• [WORK TO BE COMPLETED]
Set every entry down again precisely.

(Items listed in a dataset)
-------------------------
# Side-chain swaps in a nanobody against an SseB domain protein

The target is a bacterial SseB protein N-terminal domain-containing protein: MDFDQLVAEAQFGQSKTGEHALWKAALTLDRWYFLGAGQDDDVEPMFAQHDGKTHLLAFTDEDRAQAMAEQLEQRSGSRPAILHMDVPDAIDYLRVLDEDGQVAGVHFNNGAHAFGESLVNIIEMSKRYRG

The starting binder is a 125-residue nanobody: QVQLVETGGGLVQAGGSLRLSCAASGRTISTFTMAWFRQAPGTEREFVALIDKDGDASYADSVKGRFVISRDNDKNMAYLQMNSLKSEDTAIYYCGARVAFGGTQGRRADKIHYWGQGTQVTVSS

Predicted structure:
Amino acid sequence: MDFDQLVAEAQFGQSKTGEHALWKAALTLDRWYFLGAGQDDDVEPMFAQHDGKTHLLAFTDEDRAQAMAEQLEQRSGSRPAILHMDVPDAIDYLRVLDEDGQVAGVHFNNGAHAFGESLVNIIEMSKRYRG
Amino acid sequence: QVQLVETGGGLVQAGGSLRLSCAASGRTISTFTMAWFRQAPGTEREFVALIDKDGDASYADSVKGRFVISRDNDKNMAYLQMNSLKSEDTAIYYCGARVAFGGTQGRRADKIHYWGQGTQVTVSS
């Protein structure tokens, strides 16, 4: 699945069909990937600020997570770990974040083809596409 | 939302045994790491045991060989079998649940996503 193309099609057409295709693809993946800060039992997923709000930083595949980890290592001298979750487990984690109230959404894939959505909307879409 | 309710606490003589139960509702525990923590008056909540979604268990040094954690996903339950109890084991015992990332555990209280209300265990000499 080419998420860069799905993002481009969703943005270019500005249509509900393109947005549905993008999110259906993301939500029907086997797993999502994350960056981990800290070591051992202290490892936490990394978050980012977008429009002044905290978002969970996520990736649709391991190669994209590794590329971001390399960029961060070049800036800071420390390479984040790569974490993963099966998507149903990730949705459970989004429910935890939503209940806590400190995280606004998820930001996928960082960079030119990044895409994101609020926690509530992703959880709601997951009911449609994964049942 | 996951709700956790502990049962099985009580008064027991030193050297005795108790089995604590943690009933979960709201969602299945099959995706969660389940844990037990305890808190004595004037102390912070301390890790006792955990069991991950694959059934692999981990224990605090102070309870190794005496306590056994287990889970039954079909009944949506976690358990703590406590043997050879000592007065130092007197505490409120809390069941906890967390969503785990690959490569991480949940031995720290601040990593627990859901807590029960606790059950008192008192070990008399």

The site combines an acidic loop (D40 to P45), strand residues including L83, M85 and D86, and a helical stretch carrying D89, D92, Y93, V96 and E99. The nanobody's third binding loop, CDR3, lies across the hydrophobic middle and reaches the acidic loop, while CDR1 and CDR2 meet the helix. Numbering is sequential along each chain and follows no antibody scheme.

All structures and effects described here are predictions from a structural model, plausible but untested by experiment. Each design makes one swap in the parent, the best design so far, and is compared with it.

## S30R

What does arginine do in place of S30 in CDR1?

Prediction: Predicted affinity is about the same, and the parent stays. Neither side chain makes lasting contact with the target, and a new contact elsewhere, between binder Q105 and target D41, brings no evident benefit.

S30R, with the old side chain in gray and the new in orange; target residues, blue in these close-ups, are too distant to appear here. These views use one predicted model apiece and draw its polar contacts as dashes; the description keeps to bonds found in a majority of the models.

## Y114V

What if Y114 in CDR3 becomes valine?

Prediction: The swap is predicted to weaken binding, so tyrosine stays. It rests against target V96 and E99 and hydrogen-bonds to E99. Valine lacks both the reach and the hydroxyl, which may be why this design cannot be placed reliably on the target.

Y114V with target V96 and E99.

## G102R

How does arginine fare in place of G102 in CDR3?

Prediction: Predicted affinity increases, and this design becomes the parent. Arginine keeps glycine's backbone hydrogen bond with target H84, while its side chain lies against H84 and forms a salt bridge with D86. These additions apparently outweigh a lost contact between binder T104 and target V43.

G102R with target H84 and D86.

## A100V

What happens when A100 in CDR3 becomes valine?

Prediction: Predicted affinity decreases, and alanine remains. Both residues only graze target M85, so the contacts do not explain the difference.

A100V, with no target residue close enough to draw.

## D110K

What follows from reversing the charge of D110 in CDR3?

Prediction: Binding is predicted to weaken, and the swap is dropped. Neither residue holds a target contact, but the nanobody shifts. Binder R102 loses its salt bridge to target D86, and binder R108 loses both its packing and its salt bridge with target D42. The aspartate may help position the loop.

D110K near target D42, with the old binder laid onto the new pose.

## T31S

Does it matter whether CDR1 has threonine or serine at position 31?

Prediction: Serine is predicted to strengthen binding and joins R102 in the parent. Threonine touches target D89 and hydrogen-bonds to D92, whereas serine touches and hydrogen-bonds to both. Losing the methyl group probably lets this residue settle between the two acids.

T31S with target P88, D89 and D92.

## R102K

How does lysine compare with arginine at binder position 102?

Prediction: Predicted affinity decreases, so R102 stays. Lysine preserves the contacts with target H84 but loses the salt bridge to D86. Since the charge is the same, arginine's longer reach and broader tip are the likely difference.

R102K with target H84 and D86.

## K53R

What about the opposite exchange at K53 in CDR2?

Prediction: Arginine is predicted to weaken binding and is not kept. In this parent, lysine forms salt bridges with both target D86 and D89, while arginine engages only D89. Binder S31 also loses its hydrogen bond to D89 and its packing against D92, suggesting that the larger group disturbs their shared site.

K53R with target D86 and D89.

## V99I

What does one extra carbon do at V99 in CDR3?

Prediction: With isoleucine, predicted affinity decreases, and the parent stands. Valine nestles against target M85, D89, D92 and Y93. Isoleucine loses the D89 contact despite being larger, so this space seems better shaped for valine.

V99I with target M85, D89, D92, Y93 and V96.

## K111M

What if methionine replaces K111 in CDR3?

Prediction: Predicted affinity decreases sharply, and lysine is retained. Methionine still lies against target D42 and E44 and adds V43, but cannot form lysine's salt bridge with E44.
-------------------------
• [COMPLETED TASK]
# Side-chain swaps in a nanobody against an SseB domain protein

The target is a bacterial SseB protein N-terminal domain-containing protein: MDFDQLVAEAQFGQSKTGEHALWKAALTLDRWYFLGAGQDDDVEPMFAQHDGKTHLLAFTDEDRAQAMAEQLEQRSGSRPAILHMDVPDAIDYLRVLDEDGQVAGVHFNNGAHAFGESLVNIIEMSKRYRG

The starting binder is a 125-residue nanobody: QVQLVETGGGLVQAGGSLRLSCAASGRTISTFTMAWFRQAPGTEREFVALIDKDGDASYADSVKGRFVISRDNDKNMAYLQMNSLKSEDTAIYYCGARVAFGGTQGRRADKIHYWGQGTQVTVSS

Predicted structure:
Amino acid sequence: MDFDQLVAEAQFGQSKTGEHALWKAALTLDRWYFLGAGQDDDVEPMFAQHDGKTHLLAFTDEDRAQAMAEQLEQRSGSRPAILHMDVPDAIDYLRVLDEDGQVAGVHFNNGAHAFGESLVNIIEMSKRYRG
Amino acid sequence: QVQLVETGGGLVQAGGSLRLSCAASGRTISTFTMAWFRQAPGTEREFVALIDKDGDASYADSVKGRFVISRDNDKNMAYLQMNSLKSEDTAIYYCGARVAFGGTQGRRADKIHYWGQGTQVTVSS
């Protein structure tokens, strides 16, 4: 699945069909990937600020997570770990974040083809596409 | 939302045994790491045991060989079998649940996503 193309099609057409295709693809993946800060039992997923709000930083595949980890290592001298979750487990984690109230959404894939959505909307879409 | 309710606490003589139960509702525990923590008056909540979604268990040094954690996903339950109890084991015992990332555990209280209300265990000499 080419998420860069799905993002481009969703943005270019500005249509509900393109947005549905993008999110259906993301939500029907086997797993999502994350960056981990800290070591051992202290490892936490990394978050980012977008429009002044905290978002969970996520990736649709391991190669994209590794590329971001390399960029961060070049800036800071420390390479984040790569974490993963099966998507149903990730949705459970989004429910935890939503209940806590400190995280606004998820930001996928960082960079030119990044895409994101609020926690509530992703959880709601997951009911449609994964049942 | 996951709700956790502990049962099985009580008064027991030193050297005795108790089995604590943690009933979960709201969602299945099959995706969660389940844990037990305890808190004595004037102390912070301390890790006792955990069991991950694959059934692999981990224990605090102070309870190794005496306590056994287990889970039954079909009944949506976690358990703590406590043997050879000592007065130092007197505490409120809390069941906890967390969503785990690959490569991480949940031995720290601040990593627990859901807590029960606790059950008192008192070990008399």

The site combines an acidic loop (D40 to P45), strand residues including L83, M85 and D86, and a helical stretch carrying D89, D92, Y93, V96 and E99. The nanobody's third binding loop, CDR3, lies across the hydrophobic middle and reaches the acidic loop, while CDR1 and CDR2 meet the helix. Numbering is sequential along each chain and follows no antibody scheme.

All structures and effects described here are predictions from a structural model, plausible but untested by experiment. Each design makes one swap in the parent, the best design so far, and is compared with it.

## S30R

What does arginine do in place of S30 in CDR1?

Prediction: Predicted affinity is about the same, and the parent stays. Neither side chain makes lasting contact with the target, and a new contact elsewhere, between binder Q105 and target D41, brings no evident benefit.

S30R, with the old side chain in gray and the new in orange; target residues, blue in these close-ups, are too distant to appear here. These views use one predicted model apiece and draw its polar contacts as dashes; the description keeps to bonds found in a majority of the models.

## Y114V

What if Y114 in CDR3 becomes valine?

Prediction: The swap is predicted to weaken binding, so tyrosine stays. It rests against target V96 and E99 and hydrogen-bonds to E99. Valine lacks both the reach and the hydroxyl, which may be why this design cannot be placed reliably on the target.

Y114V with target V96 and E99.

## G102R

How does arginine fare in place of G102 in CDR3?

Prediction: Predicted affinity increases, and this design becomes the parent. Arginine keeps glycine's backbone hydrogen bond with target H84, while its side chain lies against H84 and forms a salt bridge with D86. These additions apparently outweigh a lost contact between binder T104 and target V43.

G102R with target H84 and D86.

## A100V

What happens when A100 in CDR3 becomes valine?

Prediction: Predicted affinity decreases, and alanine remains. Both residues only graze target M85, so the contacts do not explain the difference.

A100V, with no target residue close enough to draw.

## D110K

What follows from reversing the charge of D110 in CDR3?

Prediction: Binding is predicted to weaken, and the swap is dropped. Neither residue holds a target contact, but the nanobody shifts. Binder R102 loses its salt bridge to target D86, and binder R108 loses both its packing and its salt bridge with target D42. The aspartate may help position the loop.

D110K near target D42, with the old binder laid onto the new pose.

## T31S

Does it matter whether CDR1 has threonine or serine at position 31?

Prediction: Serine is predicted to strengthen binding and joins R102 in the parent. Threonine touches target D89 and hydrogen-bonds to D92, whereas serine touches and hydrogen-bonds to both. Losing the methyl group probably lets this residue settle between the two acids.

T31S with target P88, D89 and D92.

## R102K

How does lysine compare with arginine at binder position 102?

Prediction: Predicted affinity decreases, so R102 stays. Lysine preserves the contacts with target H84 but loses the salt bridge to D86. Since the charge is the same, arginine's longer reach and broader tip are the likely difference.

R102K with target H84 and D86.

## K53R

What about the opposite exchange at K53 in CDR2?

Prediction: Arginine is predicted to weaken binding and is not kept. In this parent, lysine forms salt bridges with both target D86 and D89, while arginine engages only D89. Binder S31 also loses its hydrogen bond to D89 and its packing against D92, suggesting that the larger group disturbs their shared site.

K53R with target D86 and D89.

## V99I

What does one extra carbon do at V99 in CDR3?

Prediction: With isoleucine, predicted affinity decreases, and the parent stands. Valine nestles against target M85, D89, D92 and Y93. Isoleucine loses the D89 contact despite being larger, so this space seems better shaped for valine.

V99I with target M85, D89, D92, Y93 and V96.

## K111M

What if methionine replaces K111 in CDR3?

Prediction: Predicted affinity decreases sharply, and lysine is retained. Methionine still lies against target D42 and E44 and adds V43, but cannot form lysine's salt bridge with E44.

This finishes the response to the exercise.